Boncinelli: "E qui siamo arrivati al nocciolo della questione. Su una cosa, però, siamo in completo disaccordo: per me la vita non ha senso. Ma questo non giustifica uno che abbassa le armi e non fa più nulla. Perché se per me, Edoardo Boncinelli, la vita non ha alcun senso, fintanto che c'è qualcuno, vicino o lontano da me, che ci crede, io devo fare tutto quello che è in mio potere per rispettarlo e appoggiarlo nelle sue convinzioni. Ma non ho alcun dubbio che la vita, un senso non ce l'abbia".

Maggiolini: "Siamo su posizioni opposte.
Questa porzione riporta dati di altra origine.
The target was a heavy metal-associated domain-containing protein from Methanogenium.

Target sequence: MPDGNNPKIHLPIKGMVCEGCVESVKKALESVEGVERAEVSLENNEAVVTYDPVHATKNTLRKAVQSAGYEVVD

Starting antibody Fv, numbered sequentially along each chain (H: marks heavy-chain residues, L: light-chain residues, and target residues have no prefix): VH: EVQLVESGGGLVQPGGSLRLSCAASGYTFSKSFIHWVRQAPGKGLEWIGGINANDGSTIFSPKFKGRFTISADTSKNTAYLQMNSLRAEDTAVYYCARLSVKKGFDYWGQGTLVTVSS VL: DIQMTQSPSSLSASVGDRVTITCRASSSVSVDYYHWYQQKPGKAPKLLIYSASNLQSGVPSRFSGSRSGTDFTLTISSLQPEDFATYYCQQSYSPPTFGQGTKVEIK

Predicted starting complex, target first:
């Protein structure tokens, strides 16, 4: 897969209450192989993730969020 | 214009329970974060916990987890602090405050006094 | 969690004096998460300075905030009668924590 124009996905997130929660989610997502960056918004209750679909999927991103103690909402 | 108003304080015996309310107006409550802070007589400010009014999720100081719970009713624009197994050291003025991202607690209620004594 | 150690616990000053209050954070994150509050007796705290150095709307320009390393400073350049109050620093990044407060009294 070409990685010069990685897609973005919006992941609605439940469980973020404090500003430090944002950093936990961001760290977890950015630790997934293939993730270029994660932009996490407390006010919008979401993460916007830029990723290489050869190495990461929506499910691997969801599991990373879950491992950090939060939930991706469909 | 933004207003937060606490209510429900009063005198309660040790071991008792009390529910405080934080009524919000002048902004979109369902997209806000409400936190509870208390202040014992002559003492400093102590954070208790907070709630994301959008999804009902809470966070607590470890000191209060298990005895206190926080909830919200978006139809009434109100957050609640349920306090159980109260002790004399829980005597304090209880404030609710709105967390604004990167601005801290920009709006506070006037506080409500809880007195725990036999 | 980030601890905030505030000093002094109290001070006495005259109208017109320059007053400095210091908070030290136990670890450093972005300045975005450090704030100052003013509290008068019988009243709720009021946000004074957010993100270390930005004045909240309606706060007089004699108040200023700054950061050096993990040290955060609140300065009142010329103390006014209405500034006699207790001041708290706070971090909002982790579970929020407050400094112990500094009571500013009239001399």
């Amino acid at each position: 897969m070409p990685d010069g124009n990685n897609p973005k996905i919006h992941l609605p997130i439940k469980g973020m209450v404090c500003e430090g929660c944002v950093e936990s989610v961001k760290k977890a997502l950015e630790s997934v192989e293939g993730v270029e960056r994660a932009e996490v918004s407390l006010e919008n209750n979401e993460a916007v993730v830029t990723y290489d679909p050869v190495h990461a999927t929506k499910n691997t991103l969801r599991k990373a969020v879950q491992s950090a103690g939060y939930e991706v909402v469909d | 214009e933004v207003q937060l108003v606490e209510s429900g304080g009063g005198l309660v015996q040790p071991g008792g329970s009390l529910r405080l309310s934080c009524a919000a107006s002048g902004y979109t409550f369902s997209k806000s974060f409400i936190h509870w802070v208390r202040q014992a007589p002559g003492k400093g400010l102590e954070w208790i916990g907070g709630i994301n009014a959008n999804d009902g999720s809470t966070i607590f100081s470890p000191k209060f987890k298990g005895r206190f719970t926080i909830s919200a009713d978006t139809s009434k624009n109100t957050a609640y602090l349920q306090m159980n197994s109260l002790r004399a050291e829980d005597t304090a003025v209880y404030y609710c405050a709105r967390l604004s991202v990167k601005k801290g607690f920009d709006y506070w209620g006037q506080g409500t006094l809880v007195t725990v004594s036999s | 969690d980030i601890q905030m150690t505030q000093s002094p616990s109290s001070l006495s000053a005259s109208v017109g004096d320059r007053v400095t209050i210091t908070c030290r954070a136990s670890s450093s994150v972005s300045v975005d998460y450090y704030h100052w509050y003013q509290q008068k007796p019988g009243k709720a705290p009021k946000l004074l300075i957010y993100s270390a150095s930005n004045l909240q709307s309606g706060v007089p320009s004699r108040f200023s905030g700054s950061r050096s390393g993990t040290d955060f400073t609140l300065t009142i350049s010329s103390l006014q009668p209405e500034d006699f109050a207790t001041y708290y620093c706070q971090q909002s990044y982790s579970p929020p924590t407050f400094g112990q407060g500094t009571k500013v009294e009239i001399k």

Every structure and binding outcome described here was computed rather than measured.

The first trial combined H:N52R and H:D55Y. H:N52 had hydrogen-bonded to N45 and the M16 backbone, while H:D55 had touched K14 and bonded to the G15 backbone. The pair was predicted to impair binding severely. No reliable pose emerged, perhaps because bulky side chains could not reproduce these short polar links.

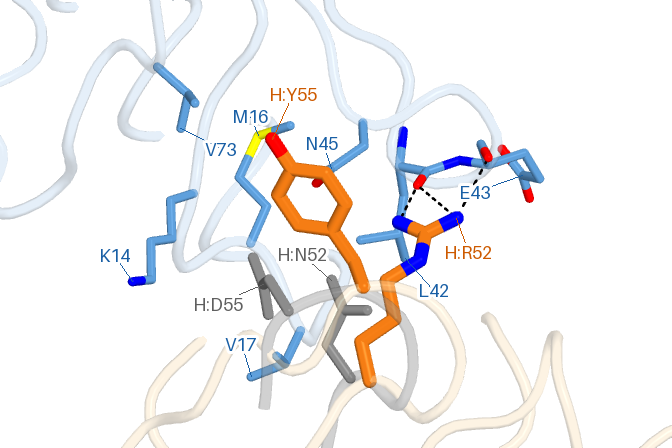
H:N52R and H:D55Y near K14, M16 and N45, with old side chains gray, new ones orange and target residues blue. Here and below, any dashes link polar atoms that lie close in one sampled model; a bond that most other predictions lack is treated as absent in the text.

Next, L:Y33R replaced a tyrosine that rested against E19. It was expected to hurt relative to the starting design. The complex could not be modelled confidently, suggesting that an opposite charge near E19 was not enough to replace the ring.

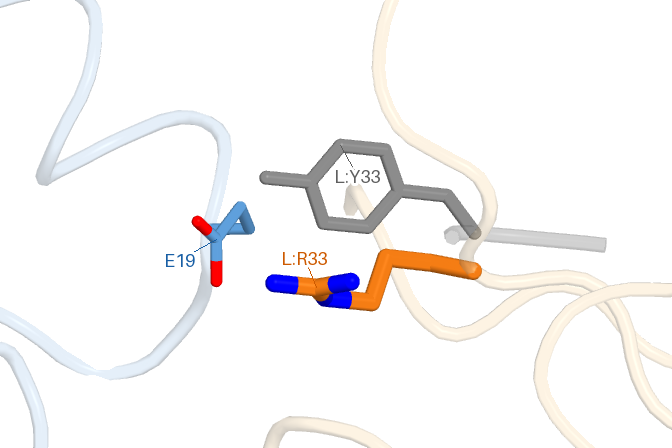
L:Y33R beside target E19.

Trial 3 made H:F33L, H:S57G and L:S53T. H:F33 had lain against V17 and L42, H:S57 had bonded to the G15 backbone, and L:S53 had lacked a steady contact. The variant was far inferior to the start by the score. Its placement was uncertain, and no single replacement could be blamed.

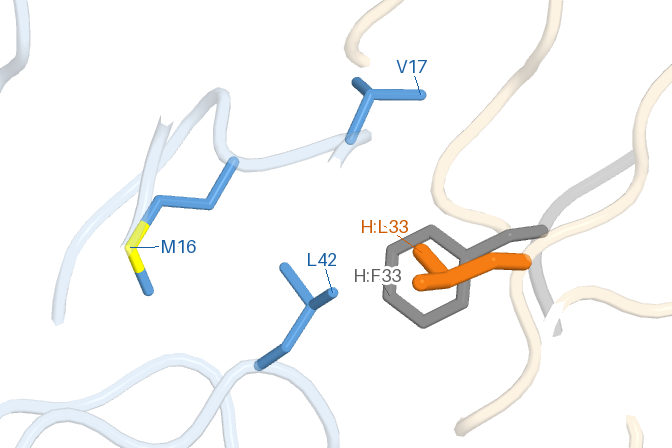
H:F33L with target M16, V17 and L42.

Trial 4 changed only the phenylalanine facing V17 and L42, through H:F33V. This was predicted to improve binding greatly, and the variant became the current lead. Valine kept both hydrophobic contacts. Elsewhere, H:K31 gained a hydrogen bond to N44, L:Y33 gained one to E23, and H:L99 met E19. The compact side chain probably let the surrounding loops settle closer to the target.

Se fossi buttato per caso nel mondo, io neanche mi ribellerei. ma mi rinchiuderei in me stesso. Credo che se sono nato in questo periodo, se sono arrivato proprio qui, vuol dire che ho una missione da svolgere, che non è tanto un percorso verso una salvezza "mia" in prima battuta, ma un percorso verso una mia promozione umana, verso una mia crescita".

Boncinelli: "Però, monsignore, si può vivere anche convinti che la vita non abbia senso. A patto che tutto questo sia arricchito, o se preferisce "vicariato" dall'altro, dal confronto con chi ci è vicino. Io, purtroppo, il "senso" non lo vedo, mi piacerebbe tanto vederlo, ma questo non mi fa vegetare 24 ore su 24, non mi fa assistere, stando zitto, ai vari dibattiti. Perché se anche il senso non c'è, lo si crea. Il dovere primario dell'uomo è dare un senso a un universo che non ce l'ha".

Diciamo anche questo: cioè che, pure nell'ipotesi estrema che la vita non abbia un senso, non si elimina quello che è una specie di "dovere" dell'uomo: meravigliarsi di tutto quel che gli sta intorno.

Boncinelli: "Assolutamente".

Maggiolini: "Io sono convinto che quando lei dice che la vita non ha un senso, lei l'ha già affermato, quel senso. Quando parlava di metafisica come atteggiamento primo, li c'era già una sensibilità religiosa, forse inconsapevole".

Boncinelli: "Ma infatti io mi definisco religioso, non credente ma religioso".